= Marie Khouri =

Canadian sculptor

Marie Khouri is a Canadian sculptor and public artist based in Vancouver. She is known for her large scale sculptures incorporating calligraphic and abstract forms. Her work includes public installations in Canada and internationally.

== Early life and education ==

Khouri was born in Cairo, Egypt, and spent her early life in the Middle East and Europe before settling in Vancouver, Canada. She studied the arts and sculpture in Paris at the École du Louvre.

Before her career as an artist, she worked as a language interpreter and in finance.

== Career ==

Khouri's career in sculpting began after she moved to Vancouver. Her work developed across both sculpture and design, including jewellery and functional objects.

She has over 25 public installations located in Canada and internationally. These works are commonly commissioned by developers for civic spaces, transportation projects, and architectural settings.

== Public art and major works ==

Notable works include:

- I Love (Baheb) – A sculptural installation exhibited at the Vancouver Art Gallery.
- Le Banc – A sculptural bench created for the Vancouver Biennale.
- Histoire d’O – A sculpture installed as part of the Canada Line public art program.

== Artistic style and themes ==

Some of Khouri’s work draws from calligraphy and makes references to language. These sculptural works use flowing shapes that are influenced by Arabic handwriting.

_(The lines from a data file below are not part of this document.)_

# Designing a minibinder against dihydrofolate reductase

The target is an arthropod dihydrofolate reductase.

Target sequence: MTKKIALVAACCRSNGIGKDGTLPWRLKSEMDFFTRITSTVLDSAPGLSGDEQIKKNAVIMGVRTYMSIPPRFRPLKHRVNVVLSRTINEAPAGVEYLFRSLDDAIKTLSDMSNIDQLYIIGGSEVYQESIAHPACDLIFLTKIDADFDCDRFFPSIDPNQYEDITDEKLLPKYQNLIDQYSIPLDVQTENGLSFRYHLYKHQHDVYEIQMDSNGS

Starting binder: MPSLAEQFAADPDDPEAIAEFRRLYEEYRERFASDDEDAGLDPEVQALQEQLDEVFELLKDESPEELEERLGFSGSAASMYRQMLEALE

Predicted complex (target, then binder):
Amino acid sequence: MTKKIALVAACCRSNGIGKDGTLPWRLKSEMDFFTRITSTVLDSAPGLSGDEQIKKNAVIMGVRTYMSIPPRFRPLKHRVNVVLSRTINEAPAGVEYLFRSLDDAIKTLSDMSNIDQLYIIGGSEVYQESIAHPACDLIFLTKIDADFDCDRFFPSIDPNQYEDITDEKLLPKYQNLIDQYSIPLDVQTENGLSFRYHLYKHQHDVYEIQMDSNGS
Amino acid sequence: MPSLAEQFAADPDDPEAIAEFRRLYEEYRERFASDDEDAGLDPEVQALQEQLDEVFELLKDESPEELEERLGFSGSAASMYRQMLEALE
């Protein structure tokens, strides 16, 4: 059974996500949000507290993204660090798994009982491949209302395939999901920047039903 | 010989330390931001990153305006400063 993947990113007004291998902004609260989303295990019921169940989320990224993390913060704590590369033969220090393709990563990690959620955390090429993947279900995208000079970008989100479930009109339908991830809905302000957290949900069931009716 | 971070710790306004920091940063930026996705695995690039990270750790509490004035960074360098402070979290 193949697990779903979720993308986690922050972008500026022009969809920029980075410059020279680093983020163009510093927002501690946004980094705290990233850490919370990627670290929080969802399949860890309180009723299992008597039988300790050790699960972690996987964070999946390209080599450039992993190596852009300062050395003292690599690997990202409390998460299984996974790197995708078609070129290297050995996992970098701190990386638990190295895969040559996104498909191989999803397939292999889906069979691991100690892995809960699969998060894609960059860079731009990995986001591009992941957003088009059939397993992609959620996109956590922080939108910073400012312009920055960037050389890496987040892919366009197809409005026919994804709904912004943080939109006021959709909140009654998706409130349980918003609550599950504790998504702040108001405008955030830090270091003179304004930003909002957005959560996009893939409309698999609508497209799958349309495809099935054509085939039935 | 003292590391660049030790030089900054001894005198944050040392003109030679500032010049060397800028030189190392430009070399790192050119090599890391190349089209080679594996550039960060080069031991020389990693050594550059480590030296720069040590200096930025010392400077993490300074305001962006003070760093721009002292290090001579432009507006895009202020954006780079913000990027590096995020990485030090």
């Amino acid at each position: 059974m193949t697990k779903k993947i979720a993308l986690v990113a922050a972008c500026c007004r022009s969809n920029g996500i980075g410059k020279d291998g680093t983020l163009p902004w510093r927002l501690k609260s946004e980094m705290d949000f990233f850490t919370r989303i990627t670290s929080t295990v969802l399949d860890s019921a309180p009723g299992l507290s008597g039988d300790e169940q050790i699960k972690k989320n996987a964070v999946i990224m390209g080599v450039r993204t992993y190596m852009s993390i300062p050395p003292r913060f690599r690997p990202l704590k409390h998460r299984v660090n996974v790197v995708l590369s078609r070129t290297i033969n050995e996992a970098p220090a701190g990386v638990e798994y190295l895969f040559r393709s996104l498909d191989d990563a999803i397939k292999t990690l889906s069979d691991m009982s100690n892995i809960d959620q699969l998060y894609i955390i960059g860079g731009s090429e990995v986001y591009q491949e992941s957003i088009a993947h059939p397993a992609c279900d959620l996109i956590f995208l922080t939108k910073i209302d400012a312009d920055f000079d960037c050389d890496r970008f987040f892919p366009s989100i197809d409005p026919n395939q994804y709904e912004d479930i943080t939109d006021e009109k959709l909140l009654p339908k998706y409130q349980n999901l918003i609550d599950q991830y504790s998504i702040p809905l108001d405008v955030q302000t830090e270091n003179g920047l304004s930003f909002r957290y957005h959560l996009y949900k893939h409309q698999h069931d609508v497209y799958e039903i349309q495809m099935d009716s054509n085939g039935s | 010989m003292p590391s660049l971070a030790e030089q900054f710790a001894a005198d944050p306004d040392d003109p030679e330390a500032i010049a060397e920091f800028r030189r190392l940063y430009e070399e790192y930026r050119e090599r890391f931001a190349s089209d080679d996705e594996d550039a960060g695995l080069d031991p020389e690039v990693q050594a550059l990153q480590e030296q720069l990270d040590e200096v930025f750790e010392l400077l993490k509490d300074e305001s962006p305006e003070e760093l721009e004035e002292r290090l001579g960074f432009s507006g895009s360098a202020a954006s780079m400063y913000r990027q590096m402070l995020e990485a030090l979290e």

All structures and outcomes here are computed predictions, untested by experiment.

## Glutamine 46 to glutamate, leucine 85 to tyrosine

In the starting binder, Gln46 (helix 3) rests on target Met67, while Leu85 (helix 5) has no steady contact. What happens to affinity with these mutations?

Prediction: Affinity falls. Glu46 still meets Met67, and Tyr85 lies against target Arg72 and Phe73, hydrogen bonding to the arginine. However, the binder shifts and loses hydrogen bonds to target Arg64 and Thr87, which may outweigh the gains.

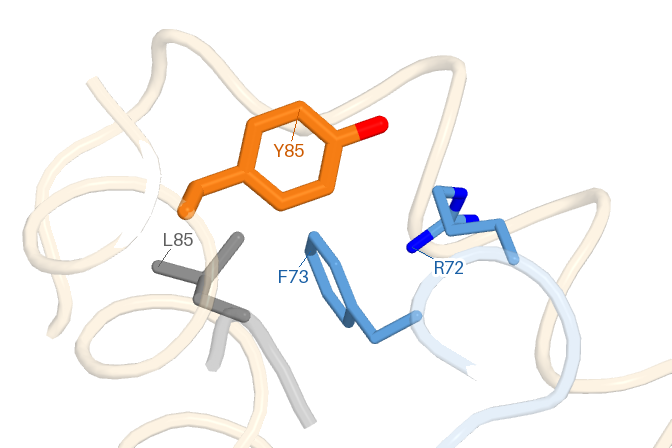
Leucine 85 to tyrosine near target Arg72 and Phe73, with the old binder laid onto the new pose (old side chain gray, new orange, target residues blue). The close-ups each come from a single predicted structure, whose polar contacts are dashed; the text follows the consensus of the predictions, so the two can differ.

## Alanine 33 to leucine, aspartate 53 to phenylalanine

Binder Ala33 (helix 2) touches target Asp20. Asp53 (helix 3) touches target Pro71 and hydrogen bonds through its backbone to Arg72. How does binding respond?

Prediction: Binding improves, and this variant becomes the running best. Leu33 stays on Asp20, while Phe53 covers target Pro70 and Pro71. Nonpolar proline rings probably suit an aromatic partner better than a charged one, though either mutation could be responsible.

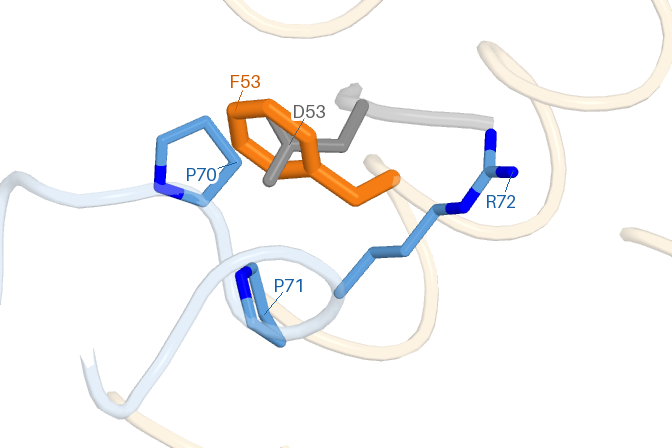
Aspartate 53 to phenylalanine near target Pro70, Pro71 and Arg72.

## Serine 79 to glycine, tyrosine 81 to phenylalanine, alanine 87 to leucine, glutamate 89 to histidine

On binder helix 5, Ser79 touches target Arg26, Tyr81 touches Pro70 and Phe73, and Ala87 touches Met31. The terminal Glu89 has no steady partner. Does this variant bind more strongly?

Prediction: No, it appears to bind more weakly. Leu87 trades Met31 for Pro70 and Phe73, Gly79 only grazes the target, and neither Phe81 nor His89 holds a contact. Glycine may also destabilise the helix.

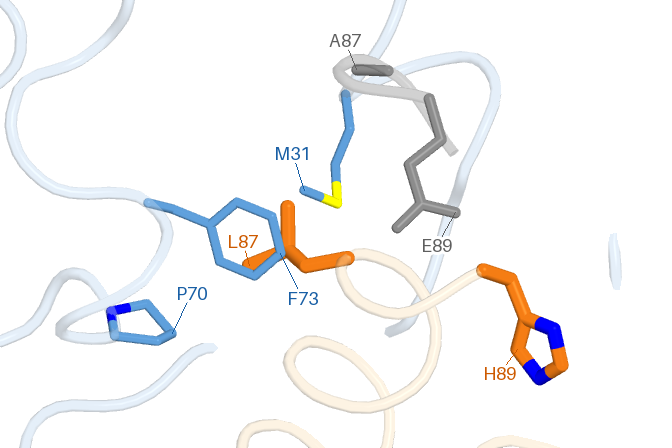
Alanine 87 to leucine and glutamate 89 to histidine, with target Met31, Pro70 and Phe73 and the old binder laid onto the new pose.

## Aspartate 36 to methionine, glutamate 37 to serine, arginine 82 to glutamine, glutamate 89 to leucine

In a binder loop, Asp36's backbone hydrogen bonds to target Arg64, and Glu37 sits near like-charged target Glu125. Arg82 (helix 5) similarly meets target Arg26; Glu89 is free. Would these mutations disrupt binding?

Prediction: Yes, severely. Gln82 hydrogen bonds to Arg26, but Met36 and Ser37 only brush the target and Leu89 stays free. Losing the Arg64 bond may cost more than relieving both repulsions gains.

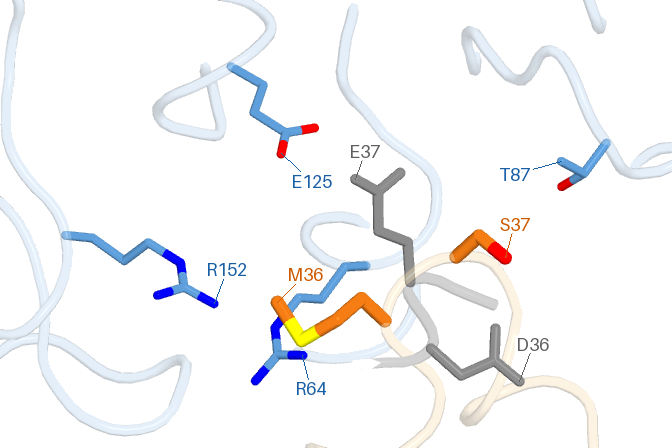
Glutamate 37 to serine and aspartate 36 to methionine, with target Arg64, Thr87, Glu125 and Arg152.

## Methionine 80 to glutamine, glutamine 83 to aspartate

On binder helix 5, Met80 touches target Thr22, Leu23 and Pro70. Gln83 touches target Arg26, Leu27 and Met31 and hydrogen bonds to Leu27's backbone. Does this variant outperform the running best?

Other works are designed to function as large seating areas and gathering spaces, emphasizing public use.

== Exhibitions ==

Khouri’s work has been presented in exhibitions and in public art galleries in Canada. Her installation I Love was showcased at the Vancouver Art Gallery between 2022 and 2023. It has also been exhibited internationally, including in France and Egypt.

== Awards and honors ==

- BC Achievement Award of Distinction in Applied Art and Design (2023)
- Ordre national du Mérite (Chevalier), France
- Western Living Designer of the Year (Industrial and Fashion categories, 2012)

== Public collections ==

Khouri’s art work can be found in public and institutional collections, including municipal public art programs and transportation authorities in Canada.